WHAT TO WORK ON: Return the lines below that contain the word "family".

GIVEN ENTRIES:
* * *
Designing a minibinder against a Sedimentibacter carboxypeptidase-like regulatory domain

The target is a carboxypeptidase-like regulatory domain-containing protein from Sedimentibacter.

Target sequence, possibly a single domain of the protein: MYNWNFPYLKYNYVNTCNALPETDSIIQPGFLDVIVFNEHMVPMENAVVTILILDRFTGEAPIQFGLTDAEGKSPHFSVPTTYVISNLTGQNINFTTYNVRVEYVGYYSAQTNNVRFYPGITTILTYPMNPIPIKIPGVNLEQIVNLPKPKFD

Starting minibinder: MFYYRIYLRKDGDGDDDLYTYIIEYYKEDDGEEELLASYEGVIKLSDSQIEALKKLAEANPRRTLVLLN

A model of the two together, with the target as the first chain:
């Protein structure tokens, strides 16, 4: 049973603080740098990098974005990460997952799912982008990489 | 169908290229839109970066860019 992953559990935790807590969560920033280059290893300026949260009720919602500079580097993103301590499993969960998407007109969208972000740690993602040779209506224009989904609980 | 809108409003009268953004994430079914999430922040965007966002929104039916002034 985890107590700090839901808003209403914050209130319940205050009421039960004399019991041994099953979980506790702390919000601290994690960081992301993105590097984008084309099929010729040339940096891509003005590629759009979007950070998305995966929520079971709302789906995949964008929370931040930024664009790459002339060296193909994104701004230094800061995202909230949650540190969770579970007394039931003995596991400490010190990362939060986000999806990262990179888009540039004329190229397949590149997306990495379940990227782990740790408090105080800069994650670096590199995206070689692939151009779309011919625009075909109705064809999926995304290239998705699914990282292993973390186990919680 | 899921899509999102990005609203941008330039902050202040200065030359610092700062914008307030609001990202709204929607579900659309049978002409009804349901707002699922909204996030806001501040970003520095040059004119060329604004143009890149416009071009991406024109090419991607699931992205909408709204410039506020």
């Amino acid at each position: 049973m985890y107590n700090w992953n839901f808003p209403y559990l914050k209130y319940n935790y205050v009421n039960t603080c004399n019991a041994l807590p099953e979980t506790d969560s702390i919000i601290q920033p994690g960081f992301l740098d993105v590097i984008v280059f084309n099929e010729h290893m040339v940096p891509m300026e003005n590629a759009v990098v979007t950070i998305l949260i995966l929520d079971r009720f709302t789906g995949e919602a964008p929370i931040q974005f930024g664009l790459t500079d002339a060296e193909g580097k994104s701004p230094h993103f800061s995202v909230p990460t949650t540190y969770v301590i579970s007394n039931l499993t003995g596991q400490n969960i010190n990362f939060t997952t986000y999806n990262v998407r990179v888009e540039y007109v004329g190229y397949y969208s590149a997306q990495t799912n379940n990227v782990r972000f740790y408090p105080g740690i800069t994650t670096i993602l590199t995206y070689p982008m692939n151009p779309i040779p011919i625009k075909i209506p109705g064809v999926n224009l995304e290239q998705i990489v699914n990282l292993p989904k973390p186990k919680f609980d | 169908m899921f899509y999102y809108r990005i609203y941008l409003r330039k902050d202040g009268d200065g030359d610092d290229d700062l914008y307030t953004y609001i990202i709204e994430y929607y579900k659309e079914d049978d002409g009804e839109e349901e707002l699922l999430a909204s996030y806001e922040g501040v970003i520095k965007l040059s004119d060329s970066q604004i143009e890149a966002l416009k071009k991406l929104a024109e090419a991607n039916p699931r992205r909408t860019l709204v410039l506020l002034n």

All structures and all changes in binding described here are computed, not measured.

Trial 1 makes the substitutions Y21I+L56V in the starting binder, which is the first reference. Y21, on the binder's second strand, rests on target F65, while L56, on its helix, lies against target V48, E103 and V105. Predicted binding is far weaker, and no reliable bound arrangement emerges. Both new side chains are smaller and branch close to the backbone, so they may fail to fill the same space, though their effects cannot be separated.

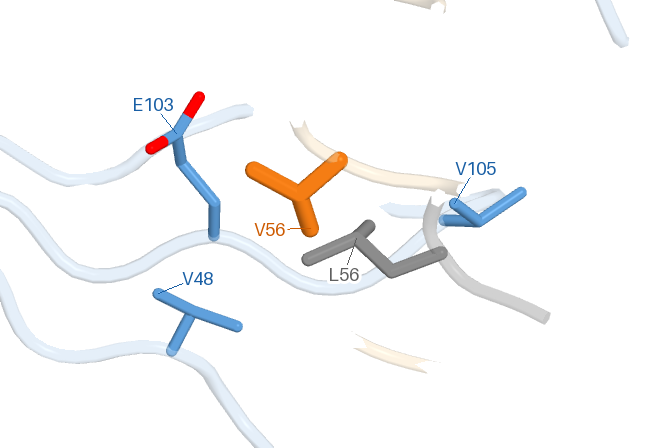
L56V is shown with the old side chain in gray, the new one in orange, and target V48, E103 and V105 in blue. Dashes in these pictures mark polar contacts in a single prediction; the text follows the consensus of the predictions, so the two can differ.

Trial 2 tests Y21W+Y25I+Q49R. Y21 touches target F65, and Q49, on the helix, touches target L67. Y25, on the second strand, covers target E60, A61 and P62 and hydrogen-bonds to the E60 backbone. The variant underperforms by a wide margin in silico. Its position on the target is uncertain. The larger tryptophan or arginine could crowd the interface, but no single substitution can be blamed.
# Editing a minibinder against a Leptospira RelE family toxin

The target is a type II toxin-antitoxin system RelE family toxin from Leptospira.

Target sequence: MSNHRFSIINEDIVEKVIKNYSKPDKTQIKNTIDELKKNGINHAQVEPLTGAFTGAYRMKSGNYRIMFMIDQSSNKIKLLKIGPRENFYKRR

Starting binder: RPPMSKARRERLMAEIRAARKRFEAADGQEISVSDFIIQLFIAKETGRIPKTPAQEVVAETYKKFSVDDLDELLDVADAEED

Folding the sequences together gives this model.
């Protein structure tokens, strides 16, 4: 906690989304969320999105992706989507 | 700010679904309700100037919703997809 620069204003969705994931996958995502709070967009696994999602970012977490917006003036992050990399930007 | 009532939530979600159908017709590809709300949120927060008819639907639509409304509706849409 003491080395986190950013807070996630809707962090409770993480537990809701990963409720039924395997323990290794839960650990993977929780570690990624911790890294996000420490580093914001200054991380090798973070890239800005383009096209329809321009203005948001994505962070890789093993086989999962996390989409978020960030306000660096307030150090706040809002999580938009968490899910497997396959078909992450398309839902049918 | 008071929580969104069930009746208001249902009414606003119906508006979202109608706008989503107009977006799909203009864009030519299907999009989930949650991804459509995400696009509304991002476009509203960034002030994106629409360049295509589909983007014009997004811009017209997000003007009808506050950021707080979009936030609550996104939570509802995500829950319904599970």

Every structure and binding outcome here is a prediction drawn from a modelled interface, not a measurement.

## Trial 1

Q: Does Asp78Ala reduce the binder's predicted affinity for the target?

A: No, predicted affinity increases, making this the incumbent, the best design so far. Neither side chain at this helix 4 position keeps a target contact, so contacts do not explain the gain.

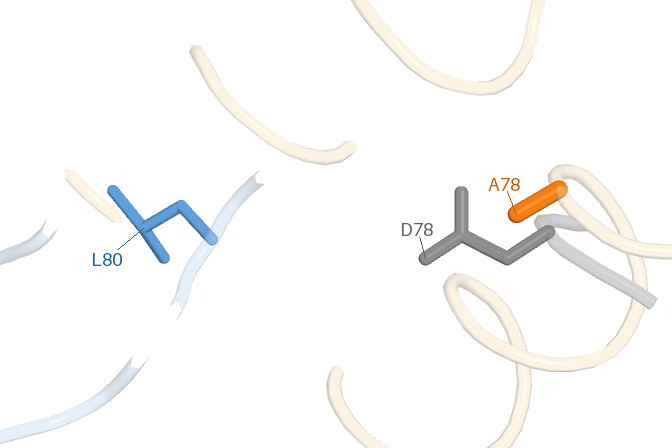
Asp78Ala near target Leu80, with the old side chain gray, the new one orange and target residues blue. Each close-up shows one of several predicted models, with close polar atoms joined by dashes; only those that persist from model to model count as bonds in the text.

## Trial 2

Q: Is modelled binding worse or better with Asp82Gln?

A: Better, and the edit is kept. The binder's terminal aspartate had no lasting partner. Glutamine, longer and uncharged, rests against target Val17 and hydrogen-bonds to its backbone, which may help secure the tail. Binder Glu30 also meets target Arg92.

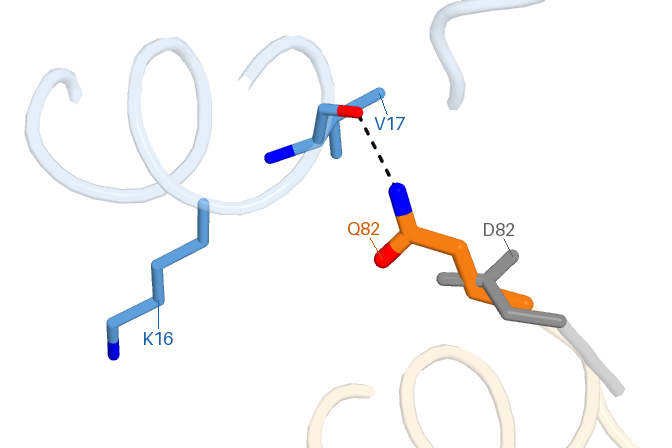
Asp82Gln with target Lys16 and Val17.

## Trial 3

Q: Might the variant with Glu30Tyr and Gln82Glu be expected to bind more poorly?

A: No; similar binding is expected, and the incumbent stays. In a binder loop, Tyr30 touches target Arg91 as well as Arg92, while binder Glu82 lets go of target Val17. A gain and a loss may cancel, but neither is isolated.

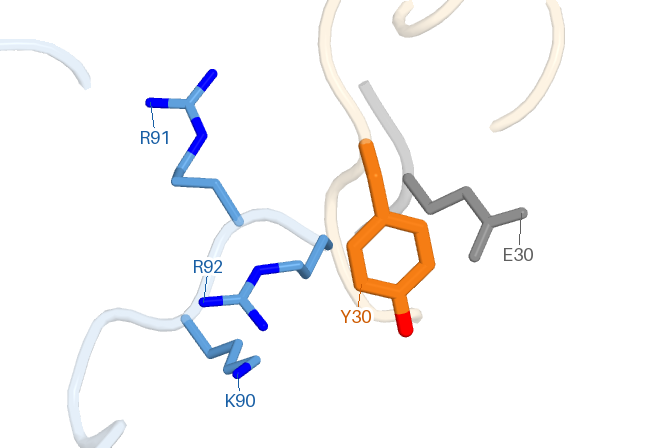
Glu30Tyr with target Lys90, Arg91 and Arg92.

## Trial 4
* * *
RESPONSE TO THIS EXERCISE:
# Editing a minibinder against a Leptospira RelE family toxin
The target is a type II toxin-antitoxin system RelE family toxin from Leptospira.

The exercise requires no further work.